I certainly hope not.

What about the year-abroad experience? Surely, this is the best time to get our heads down, crack on and make some meaningful headway with our chosen academic disciplines. Surely, it will allow us to redeem ourselves a little and, in the process, save some face for our home nation.

However, this may be easier said than done.

Arguably, it’s all about the individual. You get out what you put in; you reap what you sow, right? Platitudes aside, it is definitely something to consider: if you don’t put in the hard-yards you can’t expect to come home fluent.

Now, I don’t pretend to speak for everyone in my department or, for that matter, everyone studying modern languages on the whole.

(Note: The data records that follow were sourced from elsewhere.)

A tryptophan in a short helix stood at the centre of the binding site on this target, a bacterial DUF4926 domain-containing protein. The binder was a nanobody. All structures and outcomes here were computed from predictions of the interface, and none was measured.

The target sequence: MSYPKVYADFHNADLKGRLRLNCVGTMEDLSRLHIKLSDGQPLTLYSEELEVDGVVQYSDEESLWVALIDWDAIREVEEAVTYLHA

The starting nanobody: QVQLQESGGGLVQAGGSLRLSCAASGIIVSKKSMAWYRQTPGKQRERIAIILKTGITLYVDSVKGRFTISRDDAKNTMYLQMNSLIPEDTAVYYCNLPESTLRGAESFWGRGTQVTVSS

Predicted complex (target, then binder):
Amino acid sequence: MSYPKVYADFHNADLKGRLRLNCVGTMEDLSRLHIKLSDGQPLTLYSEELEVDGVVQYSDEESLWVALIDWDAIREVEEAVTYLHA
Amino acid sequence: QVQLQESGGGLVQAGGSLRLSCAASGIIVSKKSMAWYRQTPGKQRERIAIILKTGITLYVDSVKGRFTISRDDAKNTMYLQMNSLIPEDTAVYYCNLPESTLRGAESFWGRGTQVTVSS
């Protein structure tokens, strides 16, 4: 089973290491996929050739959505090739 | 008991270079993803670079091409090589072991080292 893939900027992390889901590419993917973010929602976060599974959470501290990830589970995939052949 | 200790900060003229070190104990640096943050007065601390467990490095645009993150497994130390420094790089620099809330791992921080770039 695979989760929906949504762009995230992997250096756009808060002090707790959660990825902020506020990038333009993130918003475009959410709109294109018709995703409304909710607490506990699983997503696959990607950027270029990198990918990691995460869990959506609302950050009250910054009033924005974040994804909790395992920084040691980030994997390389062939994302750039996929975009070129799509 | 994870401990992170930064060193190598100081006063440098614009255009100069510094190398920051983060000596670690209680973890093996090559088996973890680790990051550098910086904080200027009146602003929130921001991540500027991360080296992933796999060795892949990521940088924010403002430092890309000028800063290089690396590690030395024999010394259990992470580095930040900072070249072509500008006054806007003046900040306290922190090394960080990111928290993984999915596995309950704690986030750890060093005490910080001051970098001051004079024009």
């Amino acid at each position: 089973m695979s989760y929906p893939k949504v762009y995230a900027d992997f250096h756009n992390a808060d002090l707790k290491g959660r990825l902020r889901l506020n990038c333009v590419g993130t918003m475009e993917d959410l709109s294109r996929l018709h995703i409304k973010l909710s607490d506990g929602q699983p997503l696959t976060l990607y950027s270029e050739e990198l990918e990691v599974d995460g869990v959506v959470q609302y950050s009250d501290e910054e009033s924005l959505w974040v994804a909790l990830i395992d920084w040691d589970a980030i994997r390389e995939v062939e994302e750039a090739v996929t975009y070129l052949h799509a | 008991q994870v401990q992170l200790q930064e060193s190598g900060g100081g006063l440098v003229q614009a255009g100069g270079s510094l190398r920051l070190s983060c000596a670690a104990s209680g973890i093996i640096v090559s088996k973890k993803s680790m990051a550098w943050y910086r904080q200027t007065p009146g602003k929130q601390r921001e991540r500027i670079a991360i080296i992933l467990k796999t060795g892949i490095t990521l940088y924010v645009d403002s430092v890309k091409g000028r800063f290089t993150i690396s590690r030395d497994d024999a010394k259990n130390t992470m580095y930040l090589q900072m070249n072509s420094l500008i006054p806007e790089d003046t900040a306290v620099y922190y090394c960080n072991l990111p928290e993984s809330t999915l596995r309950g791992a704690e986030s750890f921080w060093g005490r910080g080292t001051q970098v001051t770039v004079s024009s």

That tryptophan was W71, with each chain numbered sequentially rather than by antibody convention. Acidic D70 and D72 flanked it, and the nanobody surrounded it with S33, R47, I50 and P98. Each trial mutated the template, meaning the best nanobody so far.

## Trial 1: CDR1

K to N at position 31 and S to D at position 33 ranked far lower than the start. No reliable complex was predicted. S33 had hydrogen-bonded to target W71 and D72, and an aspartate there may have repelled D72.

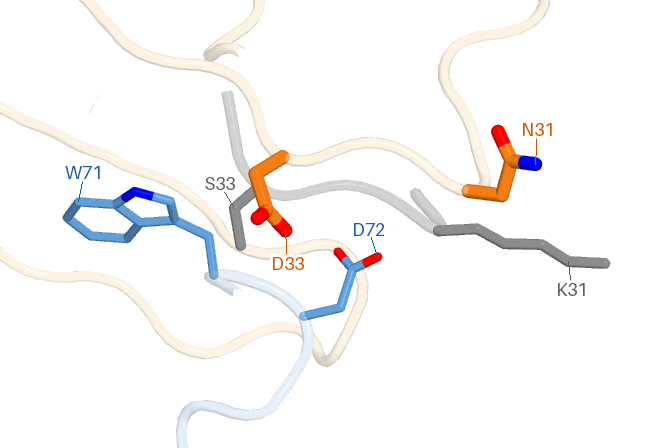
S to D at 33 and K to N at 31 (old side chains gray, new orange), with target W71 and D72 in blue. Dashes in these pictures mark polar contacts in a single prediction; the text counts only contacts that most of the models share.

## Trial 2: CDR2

However, I think a lot of them would agree with me when I say that truly immersing ourselves in our elected languages can be tough.

This is for a variety of reasons.

One of which: being British. This trait, instead of being advantageous – as it is for non-language students abroad – can be a significant hindrance. This is because people usually want to practice their English with you. They hear your accent and think: ‘great, I can try out my skills!’

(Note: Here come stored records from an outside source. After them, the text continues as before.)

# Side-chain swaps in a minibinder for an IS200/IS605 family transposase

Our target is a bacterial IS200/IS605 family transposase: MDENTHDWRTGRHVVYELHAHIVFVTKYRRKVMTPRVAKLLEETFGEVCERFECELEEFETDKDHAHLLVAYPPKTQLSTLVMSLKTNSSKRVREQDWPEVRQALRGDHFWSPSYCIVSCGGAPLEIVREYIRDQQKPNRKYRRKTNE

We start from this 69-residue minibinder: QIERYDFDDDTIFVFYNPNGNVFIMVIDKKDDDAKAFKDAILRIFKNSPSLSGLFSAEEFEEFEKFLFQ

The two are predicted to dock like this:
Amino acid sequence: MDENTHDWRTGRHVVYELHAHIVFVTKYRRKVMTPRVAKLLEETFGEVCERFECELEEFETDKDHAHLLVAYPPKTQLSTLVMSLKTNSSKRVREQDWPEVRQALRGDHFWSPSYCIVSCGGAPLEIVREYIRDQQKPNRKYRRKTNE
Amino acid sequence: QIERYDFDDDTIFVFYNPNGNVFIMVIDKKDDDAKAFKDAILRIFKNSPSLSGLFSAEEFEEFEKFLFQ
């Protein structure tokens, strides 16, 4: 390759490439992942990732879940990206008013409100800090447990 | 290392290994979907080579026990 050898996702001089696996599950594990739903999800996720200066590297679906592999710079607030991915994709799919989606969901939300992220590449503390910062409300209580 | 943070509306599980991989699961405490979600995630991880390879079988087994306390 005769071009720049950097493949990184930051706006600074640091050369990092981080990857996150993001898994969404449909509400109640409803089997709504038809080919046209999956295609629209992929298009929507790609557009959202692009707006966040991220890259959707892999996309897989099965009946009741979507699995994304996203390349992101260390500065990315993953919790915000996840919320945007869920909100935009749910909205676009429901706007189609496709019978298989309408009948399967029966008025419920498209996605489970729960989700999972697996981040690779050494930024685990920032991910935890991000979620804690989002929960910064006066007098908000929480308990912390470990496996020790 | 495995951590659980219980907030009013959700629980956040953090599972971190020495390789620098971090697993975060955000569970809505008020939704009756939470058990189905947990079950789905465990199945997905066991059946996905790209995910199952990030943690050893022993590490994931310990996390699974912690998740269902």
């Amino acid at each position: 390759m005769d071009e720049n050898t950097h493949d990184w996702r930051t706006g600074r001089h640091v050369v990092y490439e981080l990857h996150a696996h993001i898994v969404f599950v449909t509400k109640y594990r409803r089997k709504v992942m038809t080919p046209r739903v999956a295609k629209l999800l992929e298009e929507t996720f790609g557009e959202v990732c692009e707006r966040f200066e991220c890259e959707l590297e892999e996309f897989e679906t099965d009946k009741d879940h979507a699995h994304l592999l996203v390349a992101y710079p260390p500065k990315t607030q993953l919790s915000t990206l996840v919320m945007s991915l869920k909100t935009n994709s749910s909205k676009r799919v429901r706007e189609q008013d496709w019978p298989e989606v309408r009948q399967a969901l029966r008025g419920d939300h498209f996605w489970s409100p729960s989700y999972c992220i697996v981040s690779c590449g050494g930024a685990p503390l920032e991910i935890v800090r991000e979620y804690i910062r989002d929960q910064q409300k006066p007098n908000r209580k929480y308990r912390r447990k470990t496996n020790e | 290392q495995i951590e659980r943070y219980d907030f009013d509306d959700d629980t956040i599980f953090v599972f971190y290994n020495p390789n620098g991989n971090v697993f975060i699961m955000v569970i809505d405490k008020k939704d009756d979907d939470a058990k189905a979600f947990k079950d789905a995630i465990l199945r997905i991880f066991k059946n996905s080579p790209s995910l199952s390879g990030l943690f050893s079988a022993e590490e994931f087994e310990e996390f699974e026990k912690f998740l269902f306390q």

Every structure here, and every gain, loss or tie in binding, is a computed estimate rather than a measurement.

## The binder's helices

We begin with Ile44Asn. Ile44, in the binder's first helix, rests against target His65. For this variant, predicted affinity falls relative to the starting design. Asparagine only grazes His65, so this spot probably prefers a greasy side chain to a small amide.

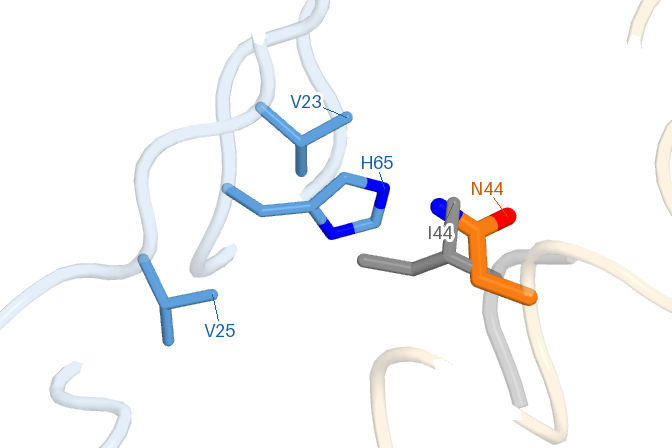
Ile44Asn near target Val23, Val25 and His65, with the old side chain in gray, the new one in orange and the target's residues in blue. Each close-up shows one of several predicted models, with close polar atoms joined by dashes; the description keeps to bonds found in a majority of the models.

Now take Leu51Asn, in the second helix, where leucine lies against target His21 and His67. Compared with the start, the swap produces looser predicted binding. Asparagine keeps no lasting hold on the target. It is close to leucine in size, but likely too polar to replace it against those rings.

From this respect, being born British is both a blessing and a curse. On the one hand, it is great our mother-tongue is one of the most spoken in the world; on the other, it makes it difficult to learn a new language. And this can be frustrating for language students.

 the term ‘year-abroad’ is an ambiguous one. I mean, notwithstanding those of us who are studying two languages – we must split the year anyway – even those studying one are unlikely to spend an entire 12 months away.

Even in the workplace – where I’d hoped for an immersive experience – my colleagues would often address me in English. Additionally, in this setting, being a native English speaker was viewed as an accolade of sorts. Consequently, they made damn sure it was put to good use. My job, when I was away in Milan, comprised making numerous phone calls in English. Not quite the language exchange I’d initially envisaged, then.

The truth is, short of living in some far-off, remote village in the secluded countryside (where, without doubt, it’d be so insipid you’d want to gauge out your own eyeballs) you’d be hard-pushed to find yourself in an environment where English is totally absent.

Furthermore, the term ‘year-abroad’ is an ambiguous one. I mean, notwithstanding those of us who are studying two languages – we must split the year anyway – even those studying one are unlikely to spend an entire 12 months away.

Not to mention those who take a language ab initio*. Personally, I started learning Italian two years ago. Yet, after four months in Milan, I’m expected to be fluent.

On top of this, there is a tendency to form social cliques with other English-speaking students abroad. For example, a lot of the people I met at the language school I attended in Milan, although learning Italian like me, spoke very good English. Despite the international group we formed, we would often revert back to English as a basis for communication – a linguistic common-ground.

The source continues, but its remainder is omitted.